11. The method of claim 10, wherein the liposome or the micelle crosses the blood-brain barrier to reach the brain cell.

12. The method of claim 1, wherein the liposome or the micelle further comprises a therapeutic agent or a detection agent.

13. The method of claim 12, wherein the liposome or the micelle delivers the therapeutic agent or the detection agent to the brain cell.

14. A method of delivering a therapeutic agent or a detection agent to a brain cell, comprising: contacting the brain cell with a liposome or a micelle comprising: (i) a therapeutic agent or a detection agent; and (ii) ascorbate or an ascorbate derivative on an outer surface of the liposome or the micelle, the ascorbate or the ascorbate derivative contacting a sodium-dependent vitamin C transporter (SVCT) on the brain cell to thereby deliver the therapeutic agent or the detection agent to the brain cell.

15. A method of treating a brain tumor, comprising: administering to a subject in need thereof a liposome or a micelle comprising: (i) a therapeutic agent; and

(ii) ascorbate or an ascorbate derivative on an outer surface of the liposome or the micelle, the ascorbate or the ascorbate derivative contacting a sodium-dependent vitamin C transporter on the brain tumor, thereby delivering the therapeutic agent to the brain tumor and treating the brain tumor.

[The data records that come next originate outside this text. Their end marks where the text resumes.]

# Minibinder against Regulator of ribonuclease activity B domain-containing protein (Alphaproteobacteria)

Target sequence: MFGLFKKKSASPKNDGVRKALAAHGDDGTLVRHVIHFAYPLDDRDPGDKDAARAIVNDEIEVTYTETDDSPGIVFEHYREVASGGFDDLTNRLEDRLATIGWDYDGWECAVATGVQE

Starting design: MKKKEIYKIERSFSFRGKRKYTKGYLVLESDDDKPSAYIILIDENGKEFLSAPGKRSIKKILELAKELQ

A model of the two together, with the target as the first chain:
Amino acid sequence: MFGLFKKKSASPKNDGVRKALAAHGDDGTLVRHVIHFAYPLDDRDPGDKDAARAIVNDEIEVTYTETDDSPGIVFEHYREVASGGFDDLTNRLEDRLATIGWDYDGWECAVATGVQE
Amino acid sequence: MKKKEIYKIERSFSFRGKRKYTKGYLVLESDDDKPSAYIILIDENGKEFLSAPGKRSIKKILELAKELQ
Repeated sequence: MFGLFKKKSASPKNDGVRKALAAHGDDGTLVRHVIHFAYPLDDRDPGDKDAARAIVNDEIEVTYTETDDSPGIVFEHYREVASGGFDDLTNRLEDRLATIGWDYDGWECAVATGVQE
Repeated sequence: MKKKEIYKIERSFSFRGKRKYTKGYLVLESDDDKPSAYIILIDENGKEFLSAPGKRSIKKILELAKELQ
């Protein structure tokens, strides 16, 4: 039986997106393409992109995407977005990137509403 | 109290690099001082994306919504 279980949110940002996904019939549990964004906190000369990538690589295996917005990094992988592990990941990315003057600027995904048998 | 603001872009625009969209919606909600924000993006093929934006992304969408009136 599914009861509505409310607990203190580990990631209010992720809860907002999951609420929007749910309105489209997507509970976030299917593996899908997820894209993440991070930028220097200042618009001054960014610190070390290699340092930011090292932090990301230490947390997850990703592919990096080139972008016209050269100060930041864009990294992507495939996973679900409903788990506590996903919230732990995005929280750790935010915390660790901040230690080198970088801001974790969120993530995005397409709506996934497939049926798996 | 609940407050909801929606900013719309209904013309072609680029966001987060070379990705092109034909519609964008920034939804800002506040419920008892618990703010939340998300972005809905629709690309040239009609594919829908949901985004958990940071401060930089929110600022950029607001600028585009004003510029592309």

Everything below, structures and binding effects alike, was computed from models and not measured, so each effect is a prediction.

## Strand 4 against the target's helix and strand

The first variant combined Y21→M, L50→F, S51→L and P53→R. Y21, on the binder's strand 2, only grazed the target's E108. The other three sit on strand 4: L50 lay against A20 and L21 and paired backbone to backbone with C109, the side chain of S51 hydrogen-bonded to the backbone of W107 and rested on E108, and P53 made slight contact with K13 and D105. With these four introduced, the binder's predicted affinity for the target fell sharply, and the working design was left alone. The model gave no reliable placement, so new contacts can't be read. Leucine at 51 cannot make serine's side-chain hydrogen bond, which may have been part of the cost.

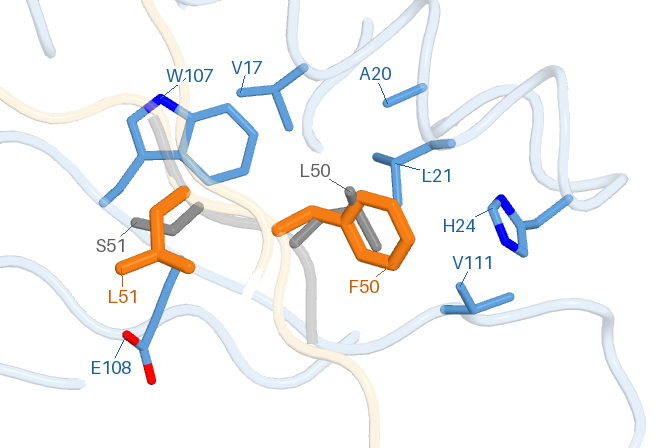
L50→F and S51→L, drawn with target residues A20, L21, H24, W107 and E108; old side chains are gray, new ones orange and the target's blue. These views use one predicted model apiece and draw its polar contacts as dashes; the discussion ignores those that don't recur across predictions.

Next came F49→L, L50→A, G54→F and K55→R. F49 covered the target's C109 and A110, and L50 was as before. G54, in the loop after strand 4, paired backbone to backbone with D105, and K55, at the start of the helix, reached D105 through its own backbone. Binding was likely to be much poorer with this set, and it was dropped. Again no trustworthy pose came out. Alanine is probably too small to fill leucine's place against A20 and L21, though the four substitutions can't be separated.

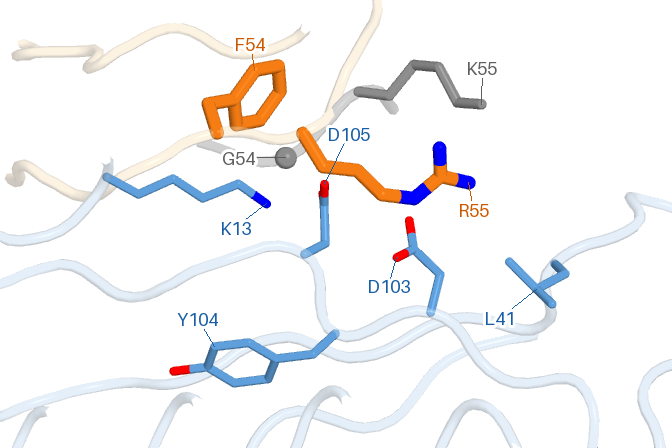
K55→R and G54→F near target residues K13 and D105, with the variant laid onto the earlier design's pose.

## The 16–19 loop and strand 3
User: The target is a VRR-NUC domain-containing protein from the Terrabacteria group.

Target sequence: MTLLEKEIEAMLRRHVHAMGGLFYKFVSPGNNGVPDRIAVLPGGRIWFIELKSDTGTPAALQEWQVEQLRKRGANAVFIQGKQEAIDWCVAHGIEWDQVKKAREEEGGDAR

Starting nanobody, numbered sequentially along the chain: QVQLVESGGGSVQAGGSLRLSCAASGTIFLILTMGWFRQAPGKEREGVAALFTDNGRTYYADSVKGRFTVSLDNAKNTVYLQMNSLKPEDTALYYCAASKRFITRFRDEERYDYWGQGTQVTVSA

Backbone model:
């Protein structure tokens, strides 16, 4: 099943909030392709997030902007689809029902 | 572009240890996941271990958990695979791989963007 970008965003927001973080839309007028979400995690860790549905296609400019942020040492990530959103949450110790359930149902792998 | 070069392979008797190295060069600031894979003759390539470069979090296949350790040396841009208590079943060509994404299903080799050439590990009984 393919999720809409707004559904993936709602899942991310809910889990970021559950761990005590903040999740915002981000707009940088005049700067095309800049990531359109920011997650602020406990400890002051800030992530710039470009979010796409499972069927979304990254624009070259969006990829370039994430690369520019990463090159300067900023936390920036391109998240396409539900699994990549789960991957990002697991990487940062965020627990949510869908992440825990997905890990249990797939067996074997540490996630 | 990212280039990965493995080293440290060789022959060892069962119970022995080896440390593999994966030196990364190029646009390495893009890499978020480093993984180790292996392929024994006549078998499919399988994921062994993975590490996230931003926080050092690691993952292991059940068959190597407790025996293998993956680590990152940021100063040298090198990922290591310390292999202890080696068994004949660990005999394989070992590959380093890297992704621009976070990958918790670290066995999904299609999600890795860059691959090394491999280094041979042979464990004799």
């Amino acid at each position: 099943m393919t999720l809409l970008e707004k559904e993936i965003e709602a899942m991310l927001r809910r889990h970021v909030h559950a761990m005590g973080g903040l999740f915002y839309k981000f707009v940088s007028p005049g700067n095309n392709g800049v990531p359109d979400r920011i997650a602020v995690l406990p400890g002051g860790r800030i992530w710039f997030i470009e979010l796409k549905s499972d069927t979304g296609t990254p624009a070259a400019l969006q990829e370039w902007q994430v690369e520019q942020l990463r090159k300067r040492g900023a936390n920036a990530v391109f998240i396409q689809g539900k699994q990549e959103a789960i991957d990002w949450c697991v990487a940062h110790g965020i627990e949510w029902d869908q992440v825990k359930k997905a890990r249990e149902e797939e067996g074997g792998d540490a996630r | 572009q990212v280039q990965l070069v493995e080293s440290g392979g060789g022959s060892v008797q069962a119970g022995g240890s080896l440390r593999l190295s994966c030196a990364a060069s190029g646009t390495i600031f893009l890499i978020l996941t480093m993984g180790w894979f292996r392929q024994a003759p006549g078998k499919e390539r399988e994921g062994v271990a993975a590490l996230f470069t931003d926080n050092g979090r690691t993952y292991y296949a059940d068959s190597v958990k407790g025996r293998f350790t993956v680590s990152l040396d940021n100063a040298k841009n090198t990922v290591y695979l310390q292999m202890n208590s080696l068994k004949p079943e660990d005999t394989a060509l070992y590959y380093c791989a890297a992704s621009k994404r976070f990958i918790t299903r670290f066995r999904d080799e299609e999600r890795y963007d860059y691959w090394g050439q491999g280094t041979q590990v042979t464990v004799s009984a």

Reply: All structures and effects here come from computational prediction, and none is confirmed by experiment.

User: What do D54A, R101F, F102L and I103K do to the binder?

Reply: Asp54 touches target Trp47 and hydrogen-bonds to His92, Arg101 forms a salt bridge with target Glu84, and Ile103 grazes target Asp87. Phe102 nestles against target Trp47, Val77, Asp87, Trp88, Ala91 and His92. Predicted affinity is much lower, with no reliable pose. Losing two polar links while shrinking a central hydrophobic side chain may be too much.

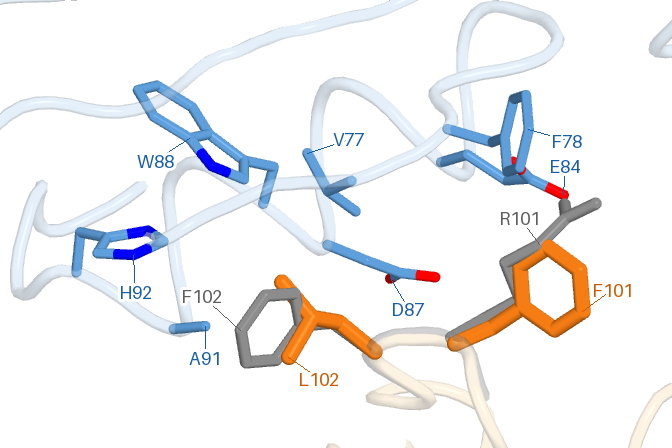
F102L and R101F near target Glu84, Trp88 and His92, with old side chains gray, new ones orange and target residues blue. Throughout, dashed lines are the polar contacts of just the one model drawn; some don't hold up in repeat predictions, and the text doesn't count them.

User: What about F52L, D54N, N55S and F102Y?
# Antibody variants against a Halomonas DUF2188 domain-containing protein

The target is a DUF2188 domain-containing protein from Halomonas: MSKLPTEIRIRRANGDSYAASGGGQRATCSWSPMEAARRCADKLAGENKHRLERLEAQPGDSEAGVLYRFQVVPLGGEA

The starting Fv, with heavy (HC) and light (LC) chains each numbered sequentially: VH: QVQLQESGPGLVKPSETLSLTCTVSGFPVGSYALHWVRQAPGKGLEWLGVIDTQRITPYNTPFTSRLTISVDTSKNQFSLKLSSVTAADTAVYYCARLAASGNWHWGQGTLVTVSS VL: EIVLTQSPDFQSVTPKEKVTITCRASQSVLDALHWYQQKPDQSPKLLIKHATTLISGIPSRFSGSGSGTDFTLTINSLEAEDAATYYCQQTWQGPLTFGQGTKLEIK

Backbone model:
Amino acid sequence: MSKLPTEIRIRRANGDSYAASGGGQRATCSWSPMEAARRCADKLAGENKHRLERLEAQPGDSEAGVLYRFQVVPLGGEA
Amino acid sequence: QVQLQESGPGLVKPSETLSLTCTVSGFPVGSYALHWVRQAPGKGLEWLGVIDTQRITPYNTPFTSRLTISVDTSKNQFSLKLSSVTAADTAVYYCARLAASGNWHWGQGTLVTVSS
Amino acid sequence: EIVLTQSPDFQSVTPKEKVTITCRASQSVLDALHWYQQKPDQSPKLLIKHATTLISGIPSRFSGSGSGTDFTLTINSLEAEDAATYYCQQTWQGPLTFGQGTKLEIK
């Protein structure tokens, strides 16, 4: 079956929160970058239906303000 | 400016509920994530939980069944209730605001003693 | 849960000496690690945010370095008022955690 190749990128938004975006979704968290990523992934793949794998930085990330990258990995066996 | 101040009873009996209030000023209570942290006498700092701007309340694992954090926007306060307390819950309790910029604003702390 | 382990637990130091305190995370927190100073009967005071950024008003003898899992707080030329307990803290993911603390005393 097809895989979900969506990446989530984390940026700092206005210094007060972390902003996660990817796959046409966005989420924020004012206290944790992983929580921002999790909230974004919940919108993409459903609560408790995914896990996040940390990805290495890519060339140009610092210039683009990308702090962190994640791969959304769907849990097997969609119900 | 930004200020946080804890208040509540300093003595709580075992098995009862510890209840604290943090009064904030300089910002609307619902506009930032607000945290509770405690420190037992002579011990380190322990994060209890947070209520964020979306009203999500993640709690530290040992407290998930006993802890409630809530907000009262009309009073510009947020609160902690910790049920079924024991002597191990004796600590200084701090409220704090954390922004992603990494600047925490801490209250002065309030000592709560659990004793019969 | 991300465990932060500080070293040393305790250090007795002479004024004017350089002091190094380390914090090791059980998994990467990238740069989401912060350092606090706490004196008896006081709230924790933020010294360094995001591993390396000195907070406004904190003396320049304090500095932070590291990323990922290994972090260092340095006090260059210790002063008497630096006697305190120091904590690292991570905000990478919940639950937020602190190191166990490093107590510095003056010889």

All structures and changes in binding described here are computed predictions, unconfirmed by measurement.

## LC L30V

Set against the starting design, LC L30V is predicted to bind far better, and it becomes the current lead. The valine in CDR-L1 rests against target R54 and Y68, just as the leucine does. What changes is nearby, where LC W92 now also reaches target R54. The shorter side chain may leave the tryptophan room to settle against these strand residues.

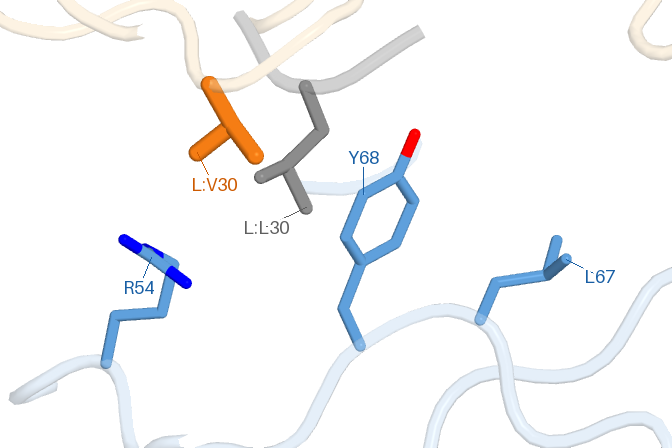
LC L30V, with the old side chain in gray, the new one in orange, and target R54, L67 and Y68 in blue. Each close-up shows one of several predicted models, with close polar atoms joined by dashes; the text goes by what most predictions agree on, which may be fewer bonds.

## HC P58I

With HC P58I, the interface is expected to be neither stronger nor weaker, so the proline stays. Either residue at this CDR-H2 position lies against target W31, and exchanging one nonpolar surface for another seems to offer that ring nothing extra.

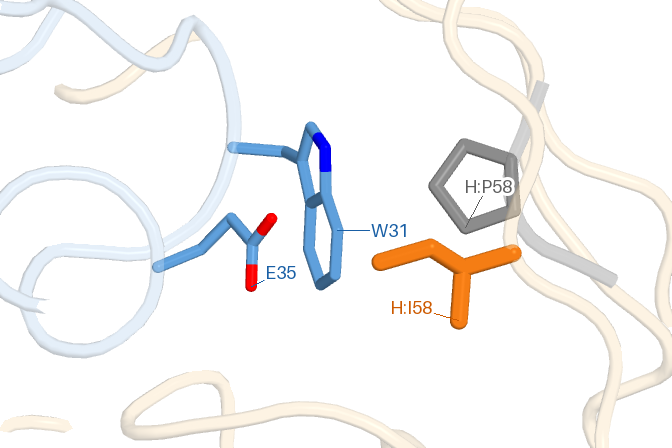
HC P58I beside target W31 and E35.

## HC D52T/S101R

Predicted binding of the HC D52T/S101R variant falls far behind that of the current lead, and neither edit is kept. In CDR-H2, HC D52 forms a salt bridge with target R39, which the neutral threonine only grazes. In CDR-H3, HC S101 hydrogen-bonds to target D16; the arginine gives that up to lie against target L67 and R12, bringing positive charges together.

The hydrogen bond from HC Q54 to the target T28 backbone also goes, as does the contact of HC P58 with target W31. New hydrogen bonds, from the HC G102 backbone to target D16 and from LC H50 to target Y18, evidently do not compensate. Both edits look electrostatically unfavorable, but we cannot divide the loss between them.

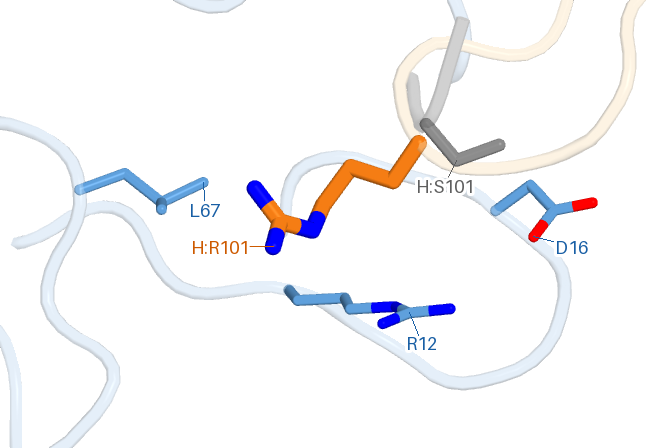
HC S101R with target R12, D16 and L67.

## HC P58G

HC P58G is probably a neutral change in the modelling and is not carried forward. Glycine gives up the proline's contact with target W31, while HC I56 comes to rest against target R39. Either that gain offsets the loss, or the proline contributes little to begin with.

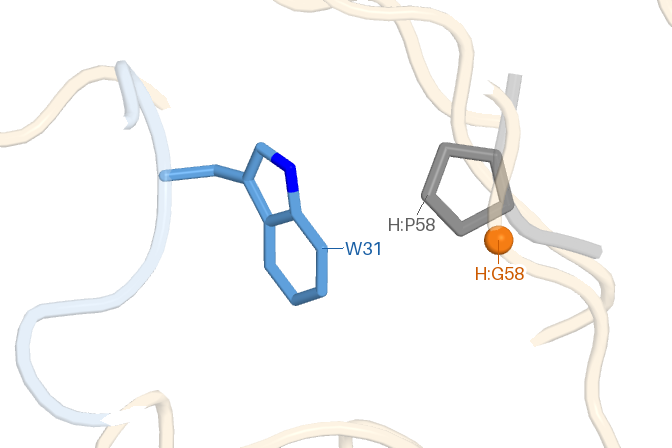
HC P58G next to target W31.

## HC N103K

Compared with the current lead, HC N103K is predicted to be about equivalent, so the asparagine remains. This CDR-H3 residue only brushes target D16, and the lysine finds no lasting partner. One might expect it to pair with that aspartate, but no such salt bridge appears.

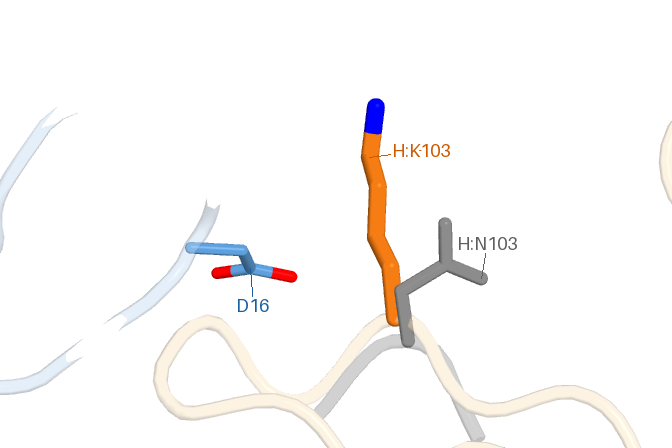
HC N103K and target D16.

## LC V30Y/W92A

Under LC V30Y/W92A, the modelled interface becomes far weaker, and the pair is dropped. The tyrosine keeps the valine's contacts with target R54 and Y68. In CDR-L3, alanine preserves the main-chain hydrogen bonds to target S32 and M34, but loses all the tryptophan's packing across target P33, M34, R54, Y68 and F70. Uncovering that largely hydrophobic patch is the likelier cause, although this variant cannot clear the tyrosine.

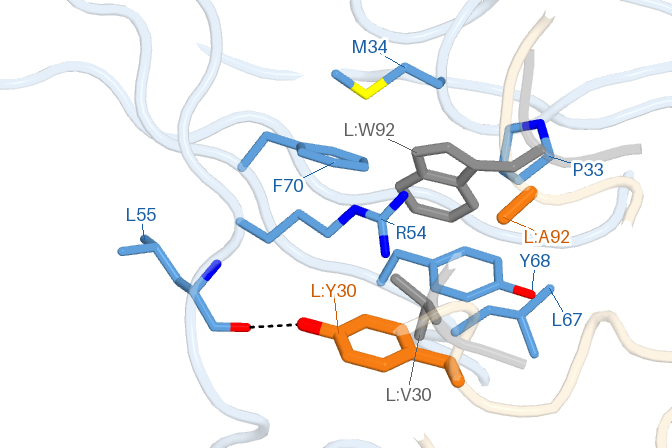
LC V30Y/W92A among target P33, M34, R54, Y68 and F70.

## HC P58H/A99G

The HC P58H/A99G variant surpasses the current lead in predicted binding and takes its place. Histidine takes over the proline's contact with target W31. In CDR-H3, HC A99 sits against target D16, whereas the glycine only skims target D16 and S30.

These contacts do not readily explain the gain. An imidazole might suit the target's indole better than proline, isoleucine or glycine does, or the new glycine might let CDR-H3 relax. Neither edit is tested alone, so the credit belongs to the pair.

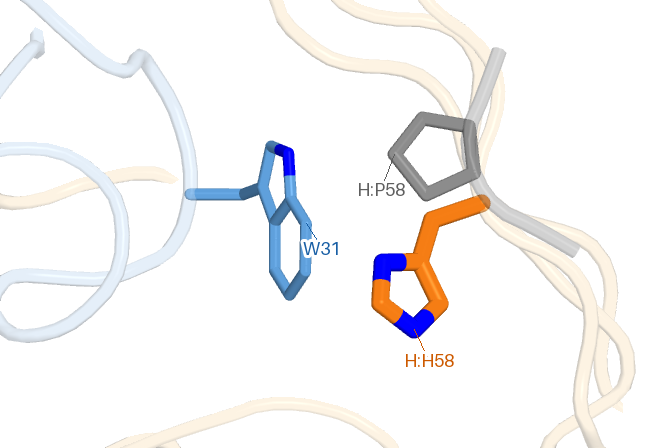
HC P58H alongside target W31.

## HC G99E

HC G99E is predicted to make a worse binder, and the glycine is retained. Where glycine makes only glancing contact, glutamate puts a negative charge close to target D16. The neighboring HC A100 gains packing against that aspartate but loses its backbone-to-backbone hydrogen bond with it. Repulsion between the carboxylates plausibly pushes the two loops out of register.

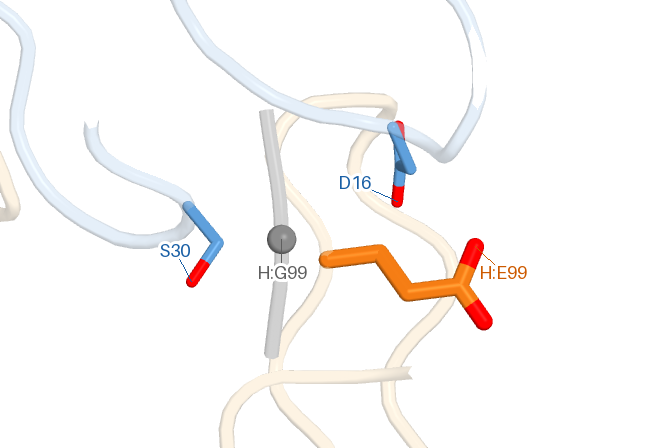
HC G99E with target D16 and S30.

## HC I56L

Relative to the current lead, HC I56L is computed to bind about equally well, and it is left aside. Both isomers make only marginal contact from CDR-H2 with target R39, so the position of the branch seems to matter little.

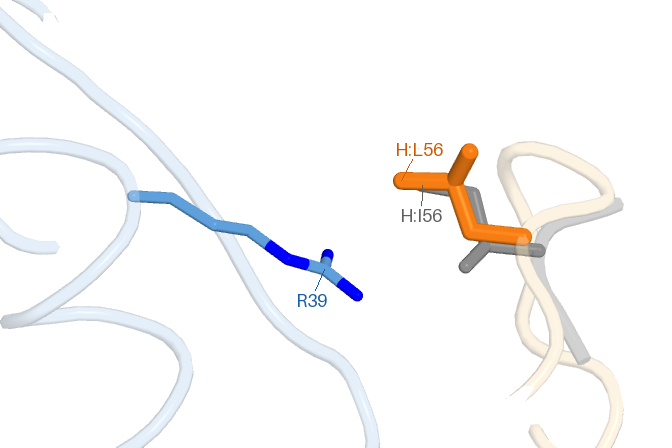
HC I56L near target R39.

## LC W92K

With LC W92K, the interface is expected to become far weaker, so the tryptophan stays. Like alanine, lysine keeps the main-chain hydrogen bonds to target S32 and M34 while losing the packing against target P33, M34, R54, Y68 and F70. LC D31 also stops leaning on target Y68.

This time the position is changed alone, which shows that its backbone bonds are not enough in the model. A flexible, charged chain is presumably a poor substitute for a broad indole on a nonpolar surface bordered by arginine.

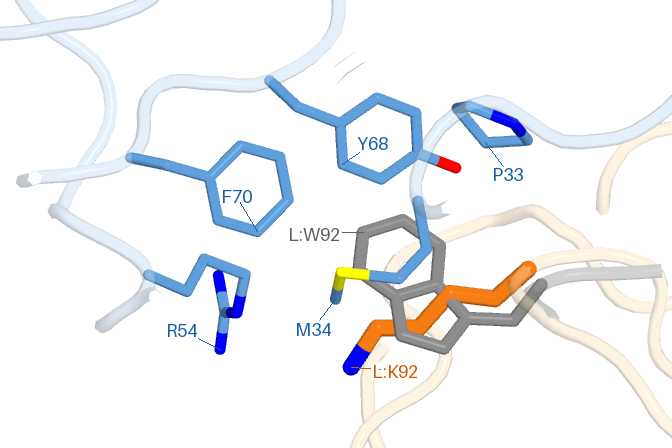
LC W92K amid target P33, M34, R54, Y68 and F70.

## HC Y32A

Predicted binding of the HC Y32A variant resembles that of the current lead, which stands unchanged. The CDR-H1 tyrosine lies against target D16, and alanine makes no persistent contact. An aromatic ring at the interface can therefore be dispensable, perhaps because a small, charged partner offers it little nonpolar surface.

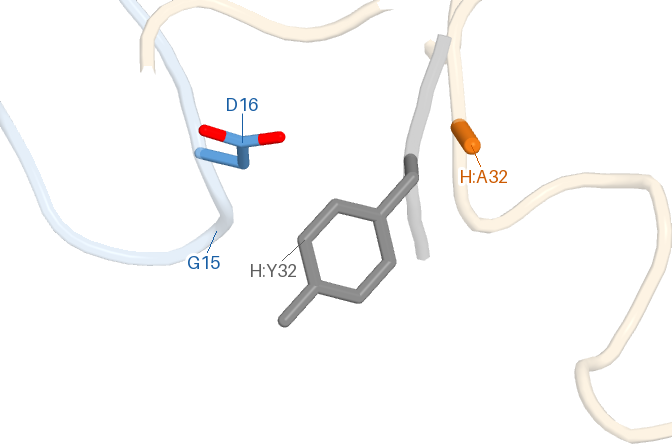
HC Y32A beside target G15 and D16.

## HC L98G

16. A method of imaging a brain tumor, comprising: administering to a subject in need thereof a liposome or a micelle comprising: (i) a detection agent; and (ii) ascorbate or an ascorbate derivative on an outer surface of the liposome or the micelle, the ascorbate or the ascorbate derivative contacting a sodium-dependent vitamin C transporter on the brain tumor; and detecting the detection agent to thereby image the brain tumor.